Black Box Deep Learning
Kuka, ABB and FANUC – as are most robot makers – are late to the A.I. and deep learning party, but still very welcomed.
Aethon, a mobile robotics company focusing on the hospital industry, started their Cloud Command Center in 2013 from which they remotely monitor, support and even control the autonomous mobile robots installed at their customer’s locations. Aethon staffs the command center 24/7/365 and has over 400 TUGs in 140 locations online and in constant communication with the command center. Occasionally a TUG finds itself in a situation where it needs help. Rather than rely on customer personnel to address this, the command center takes over and manages the situation.
Algorithms monitor the status of each TUG in real-time and if the algorithms detect a TUG might need help an alert is sent to an on-duty support staff member who, using a secure VPN connection, can connect to the TUG’s on board sensors to assess the situation. In the simplest of solutions, the operator can drive the device out of the situation. Whatever the case, the command system updates with the solution and the criteria that precipitated the situation. Thus the system is not only handling problems, it is learning how to anticipate those very same situations in the future and proactively prevent them.

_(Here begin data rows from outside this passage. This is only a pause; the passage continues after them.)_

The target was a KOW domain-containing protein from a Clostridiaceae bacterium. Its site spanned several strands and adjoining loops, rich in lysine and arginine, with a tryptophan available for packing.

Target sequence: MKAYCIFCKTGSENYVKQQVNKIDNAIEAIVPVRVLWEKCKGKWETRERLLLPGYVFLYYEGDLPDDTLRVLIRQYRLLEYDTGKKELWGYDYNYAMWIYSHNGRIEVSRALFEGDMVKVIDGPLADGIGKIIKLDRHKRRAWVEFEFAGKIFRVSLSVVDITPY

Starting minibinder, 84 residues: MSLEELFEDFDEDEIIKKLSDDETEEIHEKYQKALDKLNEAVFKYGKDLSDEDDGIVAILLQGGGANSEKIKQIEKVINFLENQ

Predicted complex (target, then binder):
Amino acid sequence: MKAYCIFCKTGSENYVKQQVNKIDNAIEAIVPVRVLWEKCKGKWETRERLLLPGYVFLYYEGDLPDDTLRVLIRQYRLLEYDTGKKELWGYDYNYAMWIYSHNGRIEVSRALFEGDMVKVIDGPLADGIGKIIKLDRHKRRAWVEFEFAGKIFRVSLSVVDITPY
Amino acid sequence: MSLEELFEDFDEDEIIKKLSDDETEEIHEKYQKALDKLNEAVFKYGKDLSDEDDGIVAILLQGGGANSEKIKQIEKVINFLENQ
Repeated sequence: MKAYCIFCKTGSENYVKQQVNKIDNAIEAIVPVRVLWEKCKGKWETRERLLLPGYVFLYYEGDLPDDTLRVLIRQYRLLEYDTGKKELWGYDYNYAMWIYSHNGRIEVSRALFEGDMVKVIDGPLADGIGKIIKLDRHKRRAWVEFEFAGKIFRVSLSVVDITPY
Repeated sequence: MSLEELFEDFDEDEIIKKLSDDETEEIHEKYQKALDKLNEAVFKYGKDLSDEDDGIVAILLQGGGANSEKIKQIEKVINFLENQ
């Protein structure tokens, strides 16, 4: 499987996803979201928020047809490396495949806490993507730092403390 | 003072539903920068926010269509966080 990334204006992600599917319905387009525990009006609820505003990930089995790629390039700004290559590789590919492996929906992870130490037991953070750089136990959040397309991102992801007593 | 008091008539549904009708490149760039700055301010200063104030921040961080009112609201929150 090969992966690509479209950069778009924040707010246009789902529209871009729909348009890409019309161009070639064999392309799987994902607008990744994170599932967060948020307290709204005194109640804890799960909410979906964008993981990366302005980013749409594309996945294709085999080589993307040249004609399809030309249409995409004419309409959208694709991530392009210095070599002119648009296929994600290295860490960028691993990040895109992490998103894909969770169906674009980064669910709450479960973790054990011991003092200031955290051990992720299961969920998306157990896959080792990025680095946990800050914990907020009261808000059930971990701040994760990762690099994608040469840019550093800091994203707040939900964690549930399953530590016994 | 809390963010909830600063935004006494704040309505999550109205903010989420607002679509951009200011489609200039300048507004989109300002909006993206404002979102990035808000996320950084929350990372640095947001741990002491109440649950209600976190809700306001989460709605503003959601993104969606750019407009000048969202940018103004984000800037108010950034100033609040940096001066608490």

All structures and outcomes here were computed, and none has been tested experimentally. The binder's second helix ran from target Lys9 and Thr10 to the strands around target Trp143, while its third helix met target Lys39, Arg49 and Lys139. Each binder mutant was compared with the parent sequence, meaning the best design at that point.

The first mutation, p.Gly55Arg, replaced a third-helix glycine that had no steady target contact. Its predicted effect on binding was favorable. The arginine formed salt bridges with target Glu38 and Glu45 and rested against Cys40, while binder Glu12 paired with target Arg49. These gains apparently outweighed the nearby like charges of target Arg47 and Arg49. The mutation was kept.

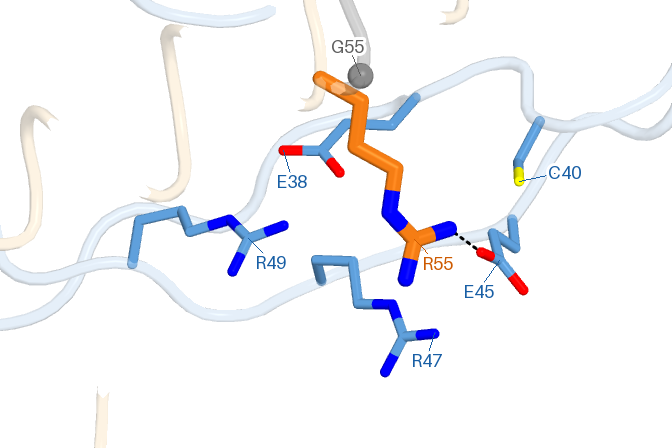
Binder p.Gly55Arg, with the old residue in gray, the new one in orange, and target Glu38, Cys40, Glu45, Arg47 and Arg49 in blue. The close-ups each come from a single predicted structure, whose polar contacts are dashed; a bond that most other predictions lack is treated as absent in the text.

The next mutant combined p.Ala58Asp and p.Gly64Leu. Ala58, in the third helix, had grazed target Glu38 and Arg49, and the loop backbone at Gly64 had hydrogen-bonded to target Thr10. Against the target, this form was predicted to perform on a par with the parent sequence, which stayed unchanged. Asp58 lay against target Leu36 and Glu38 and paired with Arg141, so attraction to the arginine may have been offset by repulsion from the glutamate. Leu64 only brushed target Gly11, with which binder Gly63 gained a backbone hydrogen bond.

The most visible of the efforts in deep learning are in Silicon Valley which has seen widespread start-ups in A.I. research by almost every car company, Baidu, Alibaba and, most recently, Toyota’s $1 billion investment in establishing the SV Toyota Research Institute headed by Gil Pratt (of DARPA’s Robotics Challenge fame).
Apple, Google and Facebook have led investment in more advanced uses, but practical deep learning systems such as Aethon’s, FANUC’s and Kuka’s are also becoming prevalent in the industrial sector.
The black box concept, i.e., the storing of streamed sensor data for analysis and learning, is a valuable tool in air safety and may soon become a mainstay in autonomously driven transportation, mobile robots and robotics in general. That data, and super-fast computer processing, are enabling deep learning engines to find and build patterns that can make the devices safer, more productive, and more cost effective.